**Task goal**.
From the entries below, extract every line that includes the word "destabilize".

**Input**.
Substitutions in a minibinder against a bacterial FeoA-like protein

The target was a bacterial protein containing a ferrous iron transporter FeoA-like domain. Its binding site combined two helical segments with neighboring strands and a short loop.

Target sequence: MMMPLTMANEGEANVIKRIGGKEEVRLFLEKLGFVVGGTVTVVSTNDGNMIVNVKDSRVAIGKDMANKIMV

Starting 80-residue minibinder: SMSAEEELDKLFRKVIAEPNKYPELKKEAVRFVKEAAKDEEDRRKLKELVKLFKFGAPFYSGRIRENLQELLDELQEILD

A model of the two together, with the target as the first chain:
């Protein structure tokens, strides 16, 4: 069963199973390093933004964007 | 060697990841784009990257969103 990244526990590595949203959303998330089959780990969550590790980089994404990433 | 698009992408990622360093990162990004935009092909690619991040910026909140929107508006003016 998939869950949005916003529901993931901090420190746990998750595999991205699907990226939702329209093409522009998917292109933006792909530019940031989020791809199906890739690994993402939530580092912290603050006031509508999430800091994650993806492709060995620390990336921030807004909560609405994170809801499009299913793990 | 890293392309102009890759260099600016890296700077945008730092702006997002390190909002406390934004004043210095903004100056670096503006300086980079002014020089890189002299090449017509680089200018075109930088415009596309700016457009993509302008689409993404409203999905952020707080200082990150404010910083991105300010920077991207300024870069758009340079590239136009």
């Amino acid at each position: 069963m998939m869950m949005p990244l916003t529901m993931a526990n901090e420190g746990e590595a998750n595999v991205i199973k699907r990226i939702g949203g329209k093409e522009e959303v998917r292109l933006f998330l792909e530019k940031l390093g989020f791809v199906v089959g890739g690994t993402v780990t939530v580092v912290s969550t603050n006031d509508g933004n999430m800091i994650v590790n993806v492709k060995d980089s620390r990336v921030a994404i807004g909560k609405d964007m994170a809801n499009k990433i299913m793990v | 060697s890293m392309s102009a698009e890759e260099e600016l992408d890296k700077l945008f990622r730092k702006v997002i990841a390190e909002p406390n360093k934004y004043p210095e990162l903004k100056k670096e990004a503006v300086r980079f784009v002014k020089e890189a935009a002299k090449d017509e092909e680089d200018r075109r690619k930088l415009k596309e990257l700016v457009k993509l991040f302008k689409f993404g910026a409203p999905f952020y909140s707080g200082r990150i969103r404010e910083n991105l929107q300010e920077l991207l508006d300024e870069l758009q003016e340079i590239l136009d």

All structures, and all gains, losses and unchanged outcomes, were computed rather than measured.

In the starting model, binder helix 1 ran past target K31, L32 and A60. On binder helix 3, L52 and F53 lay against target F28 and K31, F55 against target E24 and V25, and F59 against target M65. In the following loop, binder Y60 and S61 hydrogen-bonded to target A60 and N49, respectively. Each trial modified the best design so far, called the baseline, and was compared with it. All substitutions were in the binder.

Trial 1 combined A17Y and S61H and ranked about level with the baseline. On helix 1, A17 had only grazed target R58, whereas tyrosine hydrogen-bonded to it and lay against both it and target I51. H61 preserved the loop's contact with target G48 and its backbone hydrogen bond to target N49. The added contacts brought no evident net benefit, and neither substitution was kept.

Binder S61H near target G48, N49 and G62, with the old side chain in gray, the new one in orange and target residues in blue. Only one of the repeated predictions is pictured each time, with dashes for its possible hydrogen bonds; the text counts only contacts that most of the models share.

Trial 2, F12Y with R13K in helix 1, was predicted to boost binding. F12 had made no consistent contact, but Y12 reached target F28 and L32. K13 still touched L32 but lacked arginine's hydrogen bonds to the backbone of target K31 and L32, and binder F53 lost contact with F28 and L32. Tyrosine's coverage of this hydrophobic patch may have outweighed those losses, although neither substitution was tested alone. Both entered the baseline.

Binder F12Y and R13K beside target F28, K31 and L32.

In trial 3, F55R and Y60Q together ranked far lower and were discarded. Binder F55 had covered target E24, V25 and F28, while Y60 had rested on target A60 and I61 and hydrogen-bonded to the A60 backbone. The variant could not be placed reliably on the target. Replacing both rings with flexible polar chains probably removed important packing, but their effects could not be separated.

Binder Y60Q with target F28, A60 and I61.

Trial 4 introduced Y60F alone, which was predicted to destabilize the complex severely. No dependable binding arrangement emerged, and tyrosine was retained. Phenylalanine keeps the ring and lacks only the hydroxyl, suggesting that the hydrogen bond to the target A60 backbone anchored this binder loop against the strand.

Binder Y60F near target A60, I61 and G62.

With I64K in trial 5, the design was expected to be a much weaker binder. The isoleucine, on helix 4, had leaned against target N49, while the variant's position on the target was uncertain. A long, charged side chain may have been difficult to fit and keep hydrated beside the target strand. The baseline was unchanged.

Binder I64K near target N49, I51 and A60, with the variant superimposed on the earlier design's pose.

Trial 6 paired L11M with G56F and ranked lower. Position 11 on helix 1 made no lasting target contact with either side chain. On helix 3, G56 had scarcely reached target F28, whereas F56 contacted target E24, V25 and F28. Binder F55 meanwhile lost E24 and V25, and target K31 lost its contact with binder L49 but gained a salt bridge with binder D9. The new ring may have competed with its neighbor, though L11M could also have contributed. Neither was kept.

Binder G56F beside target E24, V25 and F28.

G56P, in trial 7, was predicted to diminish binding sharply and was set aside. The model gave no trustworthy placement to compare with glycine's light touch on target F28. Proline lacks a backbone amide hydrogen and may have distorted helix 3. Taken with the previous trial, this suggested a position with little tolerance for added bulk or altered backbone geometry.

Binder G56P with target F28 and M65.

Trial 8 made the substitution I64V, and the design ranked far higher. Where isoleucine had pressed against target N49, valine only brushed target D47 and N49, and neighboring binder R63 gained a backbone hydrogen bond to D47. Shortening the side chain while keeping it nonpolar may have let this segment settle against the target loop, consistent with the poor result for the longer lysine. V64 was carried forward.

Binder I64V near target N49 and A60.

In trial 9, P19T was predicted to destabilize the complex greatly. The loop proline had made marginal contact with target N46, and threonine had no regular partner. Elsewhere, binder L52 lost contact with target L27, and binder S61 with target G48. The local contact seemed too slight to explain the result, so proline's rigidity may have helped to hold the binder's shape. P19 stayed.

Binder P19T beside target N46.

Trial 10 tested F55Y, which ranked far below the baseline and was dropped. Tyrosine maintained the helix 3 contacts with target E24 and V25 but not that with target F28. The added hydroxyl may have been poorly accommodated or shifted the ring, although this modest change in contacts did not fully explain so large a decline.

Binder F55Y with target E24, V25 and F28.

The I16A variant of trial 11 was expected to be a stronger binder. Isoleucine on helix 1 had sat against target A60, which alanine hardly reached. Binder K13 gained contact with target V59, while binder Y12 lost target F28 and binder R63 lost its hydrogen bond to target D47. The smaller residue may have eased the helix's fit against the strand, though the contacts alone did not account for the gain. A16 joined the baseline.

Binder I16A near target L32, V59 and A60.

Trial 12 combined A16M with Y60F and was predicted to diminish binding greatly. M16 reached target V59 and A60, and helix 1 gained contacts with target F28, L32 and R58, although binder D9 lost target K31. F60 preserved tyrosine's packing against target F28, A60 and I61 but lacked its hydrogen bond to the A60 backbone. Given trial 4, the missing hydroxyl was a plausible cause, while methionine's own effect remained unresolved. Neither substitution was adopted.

**Expected output**.
Trial 4 introduced Y60F alone, which was predicted to destabilize the complex severely. No dependable binding arrangement emerged, and tyrosine was retained. Phenylalanine keeps the ring and lacks only the hydroxyl, suggesting that the hydrogen bond to the target A60 backbone anchored this binder loop against the strand.
In trial 9, P19T was predicted to destabilize the complex greatly. The loop proline had made marginal contact with target N46, and threonine had no regular partner. Elsewhere, binder L52 lost contact with target L27, and binder S61 with target G48. The local contact seemed too slight to explain the result, so proline's rigidity may have helped to hold the binder's shape. P19 stayed.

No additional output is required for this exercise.